YOUR INSTRUCTIONS: Copy each line of the data beneath in which the word "sequence" appears.

:: LISTED RECORDS ::

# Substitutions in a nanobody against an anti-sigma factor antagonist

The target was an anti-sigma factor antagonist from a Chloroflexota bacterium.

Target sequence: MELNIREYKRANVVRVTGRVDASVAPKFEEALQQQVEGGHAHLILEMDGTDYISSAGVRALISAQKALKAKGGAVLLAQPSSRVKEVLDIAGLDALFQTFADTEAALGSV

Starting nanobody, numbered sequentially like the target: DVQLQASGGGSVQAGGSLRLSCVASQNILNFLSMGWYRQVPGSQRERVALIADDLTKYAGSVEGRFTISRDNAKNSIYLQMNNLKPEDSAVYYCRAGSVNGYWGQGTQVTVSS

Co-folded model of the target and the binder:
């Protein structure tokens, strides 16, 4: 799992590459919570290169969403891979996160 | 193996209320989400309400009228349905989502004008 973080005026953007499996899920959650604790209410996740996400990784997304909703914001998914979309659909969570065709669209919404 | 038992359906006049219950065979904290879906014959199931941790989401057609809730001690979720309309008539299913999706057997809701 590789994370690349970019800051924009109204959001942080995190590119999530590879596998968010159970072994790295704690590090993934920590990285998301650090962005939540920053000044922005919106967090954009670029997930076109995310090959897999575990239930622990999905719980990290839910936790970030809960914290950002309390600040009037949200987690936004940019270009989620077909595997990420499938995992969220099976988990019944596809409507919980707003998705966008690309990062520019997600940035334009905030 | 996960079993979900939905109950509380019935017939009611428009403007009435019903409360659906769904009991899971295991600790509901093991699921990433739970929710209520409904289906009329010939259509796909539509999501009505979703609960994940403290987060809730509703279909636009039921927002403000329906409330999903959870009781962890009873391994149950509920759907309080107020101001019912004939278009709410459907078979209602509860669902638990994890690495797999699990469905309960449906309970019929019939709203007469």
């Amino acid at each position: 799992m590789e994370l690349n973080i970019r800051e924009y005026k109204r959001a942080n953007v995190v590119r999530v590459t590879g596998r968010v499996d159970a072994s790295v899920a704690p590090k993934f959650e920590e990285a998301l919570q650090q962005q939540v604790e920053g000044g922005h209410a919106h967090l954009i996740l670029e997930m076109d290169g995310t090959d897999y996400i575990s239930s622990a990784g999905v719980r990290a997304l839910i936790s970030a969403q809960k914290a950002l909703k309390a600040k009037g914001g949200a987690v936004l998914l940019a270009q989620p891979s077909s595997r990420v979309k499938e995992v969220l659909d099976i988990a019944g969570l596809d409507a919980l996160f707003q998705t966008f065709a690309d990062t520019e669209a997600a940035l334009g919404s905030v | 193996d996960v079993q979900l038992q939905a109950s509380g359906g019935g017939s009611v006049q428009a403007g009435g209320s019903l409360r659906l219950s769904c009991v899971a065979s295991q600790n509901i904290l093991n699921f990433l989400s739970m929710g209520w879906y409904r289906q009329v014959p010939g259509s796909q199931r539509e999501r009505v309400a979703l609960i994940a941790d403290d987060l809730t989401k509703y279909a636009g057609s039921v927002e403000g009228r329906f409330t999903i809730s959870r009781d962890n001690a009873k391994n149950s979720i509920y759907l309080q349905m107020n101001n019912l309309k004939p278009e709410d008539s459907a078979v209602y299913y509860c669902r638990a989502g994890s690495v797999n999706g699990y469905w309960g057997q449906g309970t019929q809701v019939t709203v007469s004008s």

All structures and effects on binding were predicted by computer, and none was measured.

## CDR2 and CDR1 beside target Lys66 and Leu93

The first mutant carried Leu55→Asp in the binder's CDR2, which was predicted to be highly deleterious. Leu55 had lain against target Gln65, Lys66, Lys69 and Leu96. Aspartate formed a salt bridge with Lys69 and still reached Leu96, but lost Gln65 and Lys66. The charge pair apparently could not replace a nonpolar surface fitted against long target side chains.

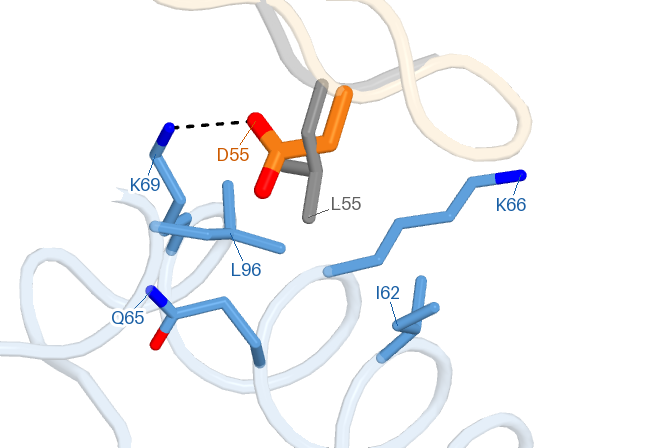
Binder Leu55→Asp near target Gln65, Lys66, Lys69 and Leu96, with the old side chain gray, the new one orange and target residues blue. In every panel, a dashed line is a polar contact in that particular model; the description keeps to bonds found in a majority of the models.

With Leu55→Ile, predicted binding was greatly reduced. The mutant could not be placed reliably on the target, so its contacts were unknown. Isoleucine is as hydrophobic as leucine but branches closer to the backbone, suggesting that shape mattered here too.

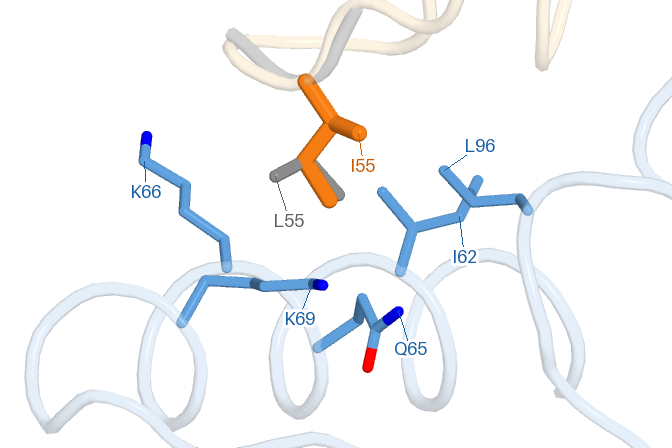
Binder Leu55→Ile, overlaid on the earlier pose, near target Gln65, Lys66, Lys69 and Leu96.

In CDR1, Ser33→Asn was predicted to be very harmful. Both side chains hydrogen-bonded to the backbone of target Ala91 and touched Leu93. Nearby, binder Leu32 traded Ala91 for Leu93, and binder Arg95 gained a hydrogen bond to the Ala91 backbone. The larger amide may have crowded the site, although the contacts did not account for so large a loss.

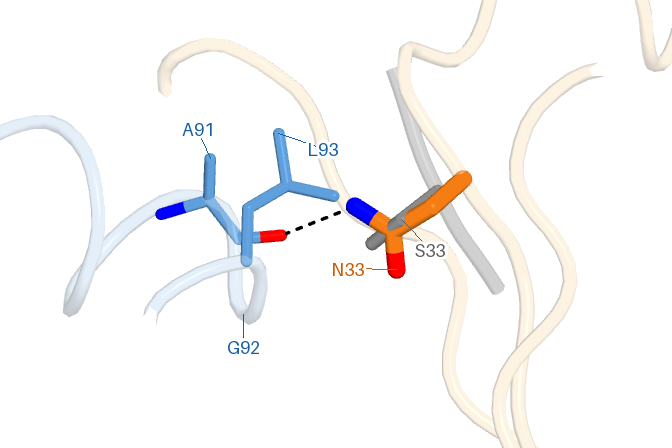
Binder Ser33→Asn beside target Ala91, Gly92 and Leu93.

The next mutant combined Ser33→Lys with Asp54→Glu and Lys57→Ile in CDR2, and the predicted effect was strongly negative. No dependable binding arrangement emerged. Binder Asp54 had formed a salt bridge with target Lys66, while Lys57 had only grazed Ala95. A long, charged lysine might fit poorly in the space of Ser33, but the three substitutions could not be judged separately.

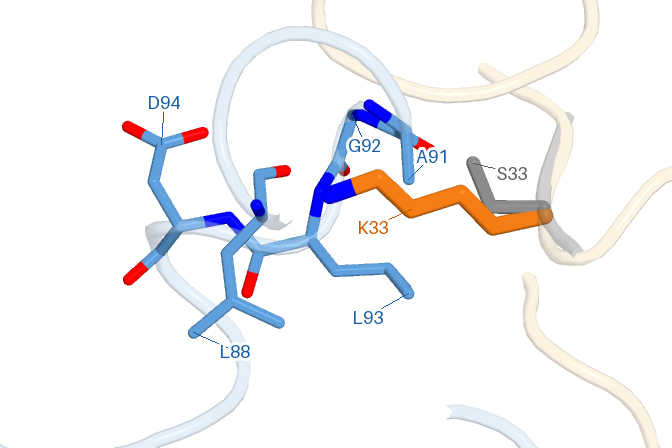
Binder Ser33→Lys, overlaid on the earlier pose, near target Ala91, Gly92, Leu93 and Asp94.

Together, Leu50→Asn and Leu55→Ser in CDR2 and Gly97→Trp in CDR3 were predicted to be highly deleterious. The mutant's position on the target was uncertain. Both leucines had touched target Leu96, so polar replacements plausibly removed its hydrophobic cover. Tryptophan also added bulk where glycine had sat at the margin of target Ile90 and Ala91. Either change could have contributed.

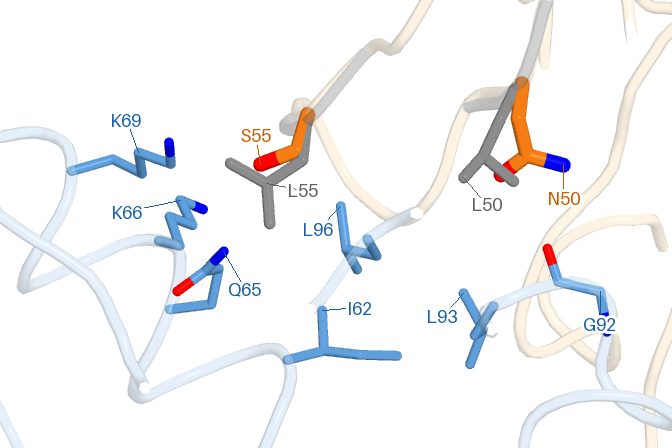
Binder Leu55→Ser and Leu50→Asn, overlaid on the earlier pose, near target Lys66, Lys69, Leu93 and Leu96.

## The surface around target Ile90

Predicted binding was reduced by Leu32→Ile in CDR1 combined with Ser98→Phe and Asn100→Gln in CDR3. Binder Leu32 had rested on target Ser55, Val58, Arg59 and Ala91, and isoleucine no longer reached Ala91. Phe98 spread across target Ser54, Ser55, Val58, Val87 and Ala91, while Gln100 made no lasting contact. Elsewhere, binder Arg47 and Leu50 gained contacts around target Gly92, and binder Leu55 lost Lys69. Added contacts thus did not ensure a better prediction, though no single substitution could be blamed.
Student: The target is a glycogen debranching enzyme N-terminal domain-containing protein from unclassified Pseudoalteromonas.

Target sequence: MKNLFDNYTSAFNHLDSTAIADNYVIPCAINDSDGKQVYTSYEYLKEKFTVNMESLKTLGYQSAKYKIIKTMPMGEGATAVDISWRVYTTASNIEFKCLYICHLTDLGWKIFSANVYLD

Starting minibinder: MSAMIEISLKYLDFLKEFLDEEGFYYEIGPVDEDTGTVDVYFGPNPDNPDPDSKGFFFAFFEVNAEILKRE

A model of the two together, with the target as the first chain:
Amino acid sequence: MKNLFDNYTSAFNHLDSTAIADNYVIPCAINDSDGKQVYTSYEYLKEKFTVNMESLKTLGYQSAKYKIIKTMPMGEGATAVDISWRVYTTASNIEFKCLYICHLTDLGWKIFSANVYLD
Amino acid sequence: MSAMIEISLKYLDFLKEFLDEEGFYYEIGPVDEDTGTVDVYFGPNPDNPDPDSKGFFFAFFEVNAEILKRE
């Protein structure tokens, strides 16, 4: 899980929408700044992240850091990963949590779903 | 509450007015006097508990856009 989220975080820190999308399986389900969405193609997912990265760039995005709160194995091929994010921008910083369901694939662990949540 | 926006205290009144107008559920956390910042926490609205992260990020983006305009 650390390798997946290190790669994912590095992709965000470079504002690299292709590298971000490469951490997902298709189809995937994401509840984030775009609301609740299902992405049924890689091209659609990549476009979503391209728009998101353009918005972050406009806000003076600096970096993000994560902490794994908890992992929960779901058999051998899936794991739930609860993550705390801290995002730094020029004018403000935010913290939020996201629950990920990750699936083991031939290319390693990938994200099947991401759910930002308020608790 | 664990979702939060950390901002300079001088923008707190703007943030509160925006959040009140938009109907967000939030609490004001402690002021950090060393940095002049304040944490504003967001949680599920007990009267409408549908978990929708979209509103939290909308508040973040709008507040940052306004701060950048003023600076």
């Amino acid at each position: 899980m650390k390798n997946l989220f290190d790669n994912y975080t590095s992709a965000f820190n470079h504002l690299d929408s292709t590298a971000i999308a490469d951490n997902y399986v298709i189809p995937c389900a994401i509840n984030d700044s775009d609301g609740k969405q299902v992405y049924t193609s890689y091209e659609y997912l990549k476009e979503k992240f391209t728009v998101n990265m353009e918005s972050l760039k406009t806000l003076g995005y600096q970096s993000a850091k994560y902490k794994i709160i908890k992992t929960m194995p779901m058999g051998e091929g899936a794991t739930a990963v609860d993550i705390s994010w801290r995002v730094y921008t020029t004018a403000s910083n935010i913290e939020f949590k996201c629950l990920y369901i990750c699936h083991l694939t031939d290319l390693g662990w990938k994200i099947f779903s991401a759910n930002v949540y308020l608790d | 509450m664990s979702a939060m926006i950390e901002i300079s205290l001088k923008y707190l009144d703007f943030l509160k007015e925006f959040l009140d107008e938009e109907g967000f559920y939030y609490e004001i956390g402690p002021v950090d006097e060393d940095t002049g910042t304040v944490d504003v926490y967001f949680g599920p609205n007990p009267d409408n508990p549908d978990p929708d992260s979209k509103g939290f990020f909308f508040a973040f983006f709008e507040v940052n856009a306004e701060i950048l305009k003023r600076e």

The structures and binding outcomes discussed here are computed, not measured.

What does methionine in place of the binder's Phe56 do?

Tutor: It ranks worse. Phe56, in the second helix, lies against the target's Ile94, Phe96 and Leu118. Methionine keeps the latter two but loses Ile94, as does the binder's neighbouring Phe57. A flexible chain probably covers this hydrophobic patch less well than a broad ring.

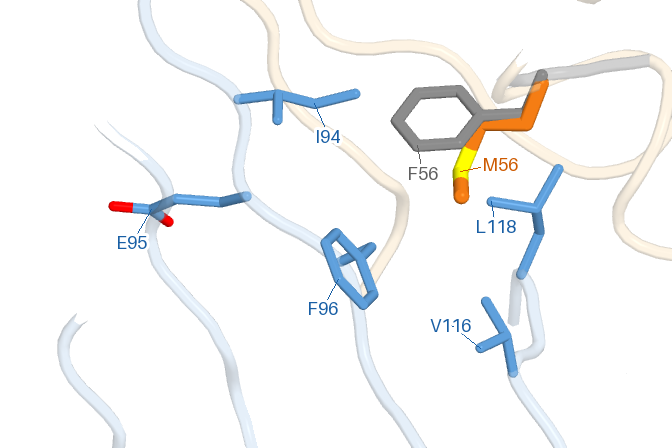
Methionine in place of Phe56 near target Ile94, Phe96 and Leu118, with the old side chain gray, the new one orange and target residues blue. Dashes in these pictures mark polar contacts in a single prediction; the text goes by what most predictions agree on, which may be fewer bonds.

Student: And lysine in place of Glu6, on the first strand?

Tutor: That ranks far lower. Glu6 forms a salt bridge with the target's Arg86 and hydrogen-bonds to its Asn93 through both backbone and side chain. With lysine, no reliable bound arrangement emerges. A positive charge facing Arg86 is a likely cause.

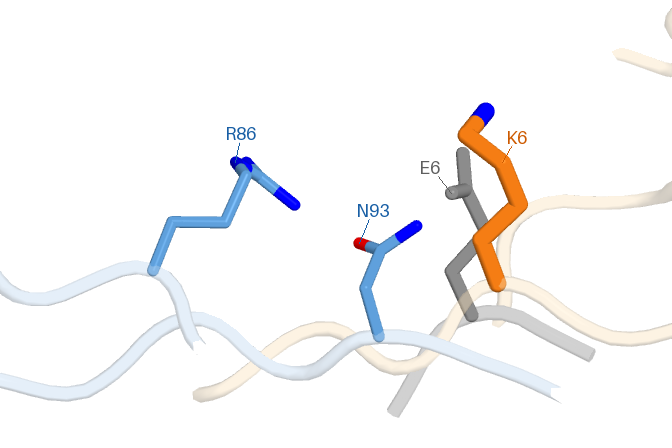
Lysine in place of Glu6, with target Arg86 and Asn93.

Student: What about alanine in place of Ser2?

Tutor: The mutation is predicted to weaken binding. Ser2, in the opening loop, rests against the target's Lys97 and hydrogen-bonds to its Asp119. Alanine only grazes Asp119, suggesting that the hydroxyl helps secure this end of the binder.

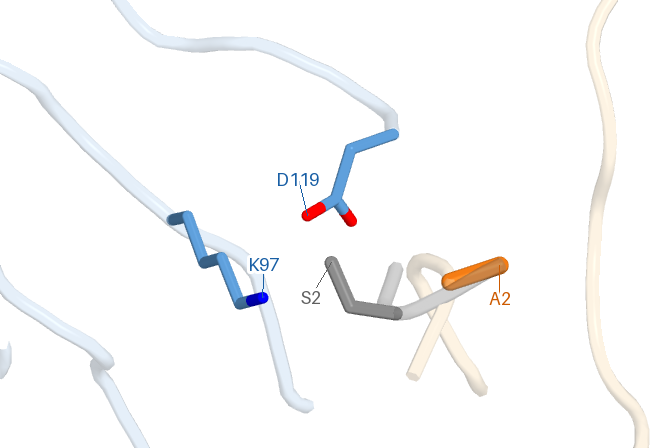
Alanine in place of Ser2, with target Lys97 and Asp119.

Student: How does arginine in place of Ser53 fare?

:::

ANSWER TO THE EXERCISE:
Target sequence: MELNIREYKRANVVRVTGRVDASVAPKFEEALQQQVEGGHAHLILEMDGTDYISSAGVRALISAQKALKAKGGAVLLAQPSSRVKEVLDIAGLDALFQTFADTEAALGSV
Target sequence: MKNLFDNYTSAFNHLDSTAIADNYVIPCAINDSDGKQVYTSYEYLKEKFTVNMESLKTLGYQSAKYKIIKTMPMGEGATAVDISWRVYTTASNIEFKCLYICHLTDLGWKIFSANVYLD
Amino acid sequence: MKNLFDNYTSAFNHLDSTAIADNYVIPCAINDSDGKQVYTSYEYLKEKFTVNMESLKTLGYQSAKYKIIKTMPMGEGATAVDISWRVYTTASNIEFKCLYICHLTDLGWKIFSANVYLD
Amino acid sequence: MSAMIEISLKYLDFLKEFLDEEGFYYEIGPVDEDTGTVDVYFGPNPDNPDPDSKGFFFAFFEVNAEILKRE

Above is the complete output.